В Ливорно «Геркулес» остановился. Грузились съестные припасы. Надо было принять еще пассажира, которому тоже почему-то предоставили место на бриге. Этот второй пассажир поднялся на борт в сопровождении англичанина Скотта и низко поклонился, знакомясь. – «Я надеюсь, вам будет у нас не слишком неудобно. Но торопитесь с вещами, мы скоро отходим» («вероятно, тоже шпион. Этот чей?»)[14] Скотт передал почту, свежие газеты, книги, присланные из Англии. – «Есть еще письмо для вас, милорд, от вашего друга Стерлинга»… – «Вот как? Я очень рад», – сказал Байрон, распечатывая пакет. Выпал золотообрезный листок со странно, посредине, начертанными строчками. – «Стихи»! Верно, какой-нибудь влюбленный студент?» – «Кажется, не влюбленный студент, милорд», – ответил с улыбкой англичанин, – «мне Стерлинг сообщил, что это такое». Байрон пробежал препроводительное письмо и изменился в лице. Престарелый Гете, узнав об его поездке для освобождения Греции, просил передать ему свое напутствие.
– Этого я не ждал! – сказал Байрон с волнением. Он бережно взял в руки листок. – Этого я не ждал! Какая награда!
– Ваша светлость с ним знакомы?
– Я никогда не имел счастья его видеть… Но кто же мне прочтет и переведет?
Шилицци предложил свои услуги. – «Ах, ради Бога!» – попросил он с неприятным чувством. Грек пробежал листок, прочел вслух по-немецки, затем кое-как перевел.
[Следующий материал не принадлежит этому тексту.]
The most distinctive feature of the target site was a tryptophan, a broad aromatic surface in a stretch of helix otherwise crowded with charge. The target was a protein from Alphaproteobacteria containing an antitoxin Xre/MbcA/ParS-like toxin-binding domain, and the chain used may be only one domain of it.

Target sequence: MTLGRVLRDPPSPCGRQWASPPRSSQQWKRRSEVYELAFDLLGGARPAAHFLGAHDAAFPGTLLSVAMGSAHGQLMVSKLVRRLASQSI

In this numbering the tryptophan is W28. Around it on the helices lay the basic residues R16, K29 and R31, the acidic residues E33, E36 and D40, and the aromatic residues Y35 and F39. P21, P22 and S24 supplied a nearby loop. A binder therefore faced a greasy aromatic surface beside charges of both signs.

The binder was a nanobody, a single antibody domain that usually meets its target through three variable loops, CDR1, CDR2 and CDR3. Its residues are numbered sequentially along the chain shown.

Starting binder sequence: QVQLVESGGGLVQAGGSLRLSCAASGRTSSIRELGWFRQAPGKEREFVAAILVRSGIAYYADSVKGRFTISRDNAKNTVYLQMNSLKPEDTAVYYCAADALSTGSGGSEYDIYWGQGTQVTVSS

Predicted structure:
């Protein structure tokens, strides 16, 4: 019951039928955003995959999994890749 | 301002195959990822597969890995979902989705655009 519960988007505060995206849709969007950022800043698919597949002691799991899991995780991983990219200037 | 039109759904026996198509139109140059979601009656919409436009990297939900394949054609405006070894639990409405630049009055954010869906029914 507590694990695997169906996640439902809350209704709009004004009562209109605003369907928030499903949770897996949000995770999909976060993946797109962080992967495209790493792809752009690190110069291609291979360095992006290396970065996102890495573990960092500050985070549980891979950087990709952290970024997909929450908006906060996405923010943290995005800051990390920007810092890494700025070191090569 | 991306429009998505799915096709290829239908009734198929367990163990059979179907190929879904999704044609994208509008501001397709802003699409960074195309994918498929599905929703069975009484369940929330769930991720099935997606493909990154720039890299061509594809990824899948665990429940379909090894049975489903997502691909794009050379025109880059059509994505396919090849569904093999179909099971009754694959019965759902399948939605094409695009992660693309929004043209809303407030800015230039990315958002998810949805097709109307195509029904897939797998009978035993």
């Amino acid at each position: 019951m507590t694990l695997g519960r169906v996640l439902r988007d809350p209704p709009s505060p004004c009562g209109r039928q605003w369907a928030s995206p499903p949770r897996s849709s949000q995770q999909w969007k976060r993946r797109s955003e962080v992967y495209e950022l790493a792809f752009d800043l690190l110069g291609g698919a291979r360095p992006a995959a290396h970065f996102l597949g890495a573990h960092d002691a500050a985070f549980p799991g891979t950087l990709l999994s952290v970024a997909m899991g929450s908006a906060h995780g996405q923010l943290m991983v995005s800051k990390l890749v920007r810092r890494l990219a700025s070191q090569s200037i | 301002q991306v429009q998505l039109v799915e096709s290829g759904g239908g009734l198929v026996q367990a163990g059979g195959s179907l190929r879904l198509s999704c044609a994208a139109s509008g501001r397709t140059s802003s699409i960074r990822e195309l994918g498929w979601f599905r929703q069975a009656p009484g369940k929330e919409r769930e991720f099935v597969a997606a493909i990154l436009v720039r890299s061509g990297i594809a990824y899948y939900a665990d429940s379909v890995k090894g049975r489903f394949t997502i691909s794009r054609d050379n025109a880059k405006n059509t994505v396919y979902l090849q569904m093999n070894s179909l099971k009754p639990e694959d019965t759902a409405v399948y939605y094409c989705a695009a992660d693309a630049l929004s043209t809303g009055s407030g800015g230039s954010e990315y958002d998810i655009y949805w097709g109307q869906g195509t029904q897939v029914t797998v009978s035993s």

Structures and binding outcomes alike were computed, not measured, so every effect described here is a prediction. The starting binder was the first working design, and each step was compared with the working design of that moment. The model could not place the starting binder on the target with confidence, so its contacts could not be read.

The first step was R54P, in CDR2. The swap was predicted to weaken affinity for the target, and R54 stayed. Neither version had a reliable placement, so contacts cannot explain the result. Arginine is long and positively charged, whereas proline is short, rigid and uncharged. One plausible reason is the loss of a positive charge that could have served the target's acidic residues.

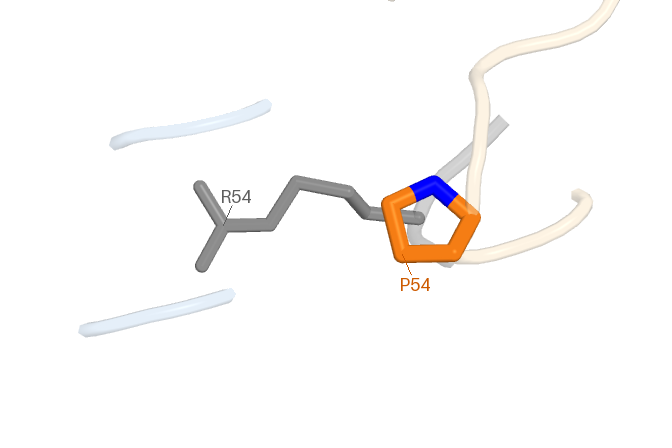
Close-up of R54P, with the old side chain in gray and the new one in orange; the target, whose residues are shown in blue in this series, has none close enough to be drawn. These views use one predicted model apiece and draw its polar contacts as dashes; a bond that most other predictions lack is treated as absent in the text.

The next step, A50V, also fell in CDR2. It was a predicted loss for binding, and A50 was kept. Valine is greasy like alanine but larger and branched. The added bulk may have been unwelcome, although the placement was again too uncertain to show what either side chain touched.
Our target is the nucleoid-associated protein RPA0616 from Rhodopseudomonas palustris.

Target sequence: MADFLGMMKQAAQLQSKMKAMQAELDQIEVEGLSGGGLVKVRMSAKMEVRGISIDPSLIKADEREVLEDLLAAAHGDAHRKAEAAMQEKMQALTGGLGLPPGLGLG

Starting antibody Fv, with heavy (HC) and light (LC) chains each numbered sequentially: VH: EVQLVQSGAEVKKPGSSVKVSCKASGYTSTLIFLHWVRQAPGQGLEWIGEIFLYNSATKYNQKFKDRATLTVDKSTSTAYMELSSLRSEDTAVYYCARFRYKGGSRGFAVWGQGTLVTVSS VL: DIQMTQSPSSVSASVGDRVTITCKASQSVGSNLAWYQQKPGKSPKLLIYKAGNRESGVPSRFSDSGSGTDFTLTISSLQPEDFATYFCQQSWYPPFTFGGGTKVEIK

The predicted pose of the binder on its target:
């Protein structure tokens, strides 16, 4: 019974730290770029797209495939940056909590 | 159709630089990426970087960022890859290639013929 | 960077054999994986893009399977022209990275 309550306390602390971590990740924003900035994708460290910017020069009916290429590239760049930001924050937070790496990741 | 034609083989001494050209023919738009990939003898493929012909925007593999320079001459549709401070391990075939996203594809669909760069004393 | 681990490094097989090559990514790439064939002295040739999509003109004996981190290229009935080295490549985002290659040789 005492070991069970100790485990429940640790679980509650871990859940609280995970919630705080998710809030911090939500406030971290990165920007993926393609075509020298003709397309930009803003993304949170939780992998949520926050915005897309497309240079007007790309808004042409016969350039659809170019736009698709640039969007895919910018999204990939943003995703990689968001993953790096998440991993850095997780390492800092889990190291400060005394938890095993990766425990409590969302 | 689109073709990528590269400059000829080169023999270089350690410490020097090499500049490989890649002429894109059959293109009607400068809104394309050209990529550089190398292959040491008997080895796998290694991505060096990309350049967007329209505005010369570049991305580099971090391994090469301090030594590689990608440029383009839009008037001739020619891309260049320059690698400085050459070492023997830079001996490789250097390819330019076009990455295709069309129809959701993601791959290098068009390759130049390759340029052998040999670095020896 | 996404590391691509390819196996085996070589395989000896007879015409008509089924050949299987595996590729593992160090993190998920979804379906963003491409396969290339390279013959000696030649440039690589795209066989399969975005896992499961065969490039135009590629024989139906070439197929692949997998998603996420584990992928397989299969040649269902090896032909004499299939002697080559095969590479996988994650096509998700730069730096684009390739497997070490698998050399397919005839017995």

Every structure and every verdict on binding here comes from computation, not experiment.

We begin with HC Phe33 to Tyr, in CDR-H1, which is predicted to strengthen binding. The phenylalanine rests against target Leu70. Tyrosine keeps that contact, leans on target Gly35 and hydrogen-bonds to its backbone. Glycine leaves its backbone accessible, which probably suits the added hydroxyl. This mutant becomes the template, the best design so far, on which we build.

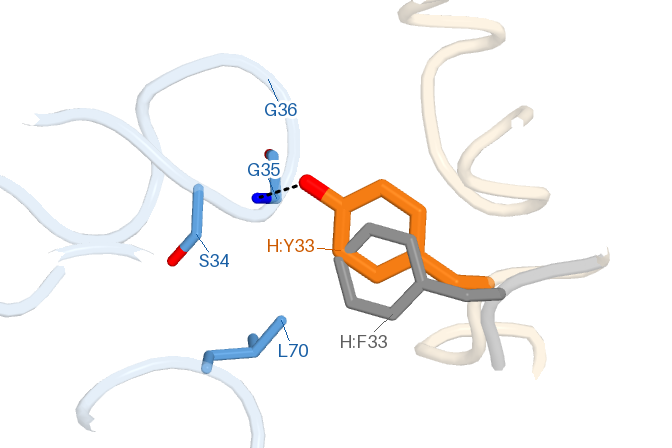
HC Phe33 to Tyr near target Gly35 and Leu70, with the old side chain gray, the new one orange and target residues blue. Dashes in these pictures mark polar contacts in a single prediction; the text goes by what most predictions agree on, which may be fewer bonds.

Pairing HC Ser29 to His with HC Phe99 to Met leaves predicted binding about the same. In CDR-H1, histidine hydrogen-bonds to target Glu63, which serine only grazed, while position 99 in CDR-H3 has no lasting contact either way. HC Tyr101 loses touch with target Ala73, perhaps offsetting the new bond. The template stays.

Байрон слушал, бледный, опустив голову.
Was soll ich dem, den ich so lang begleitet,
Nun etwas Traulich's in die Ferne sagen?
Ihm der sich selbst im Innersten bestreitet,
Stark angewohnt das tiefste Weh zu tragen.
Wohl sey ihm doch wenn er sich selbst empfindet,
Er wage selbst sich hoch beglückt zu nennen,
Wenn Musenkraft die Schmerzen überwindet
Und wie ich ihn erkannt mög er sich nennen.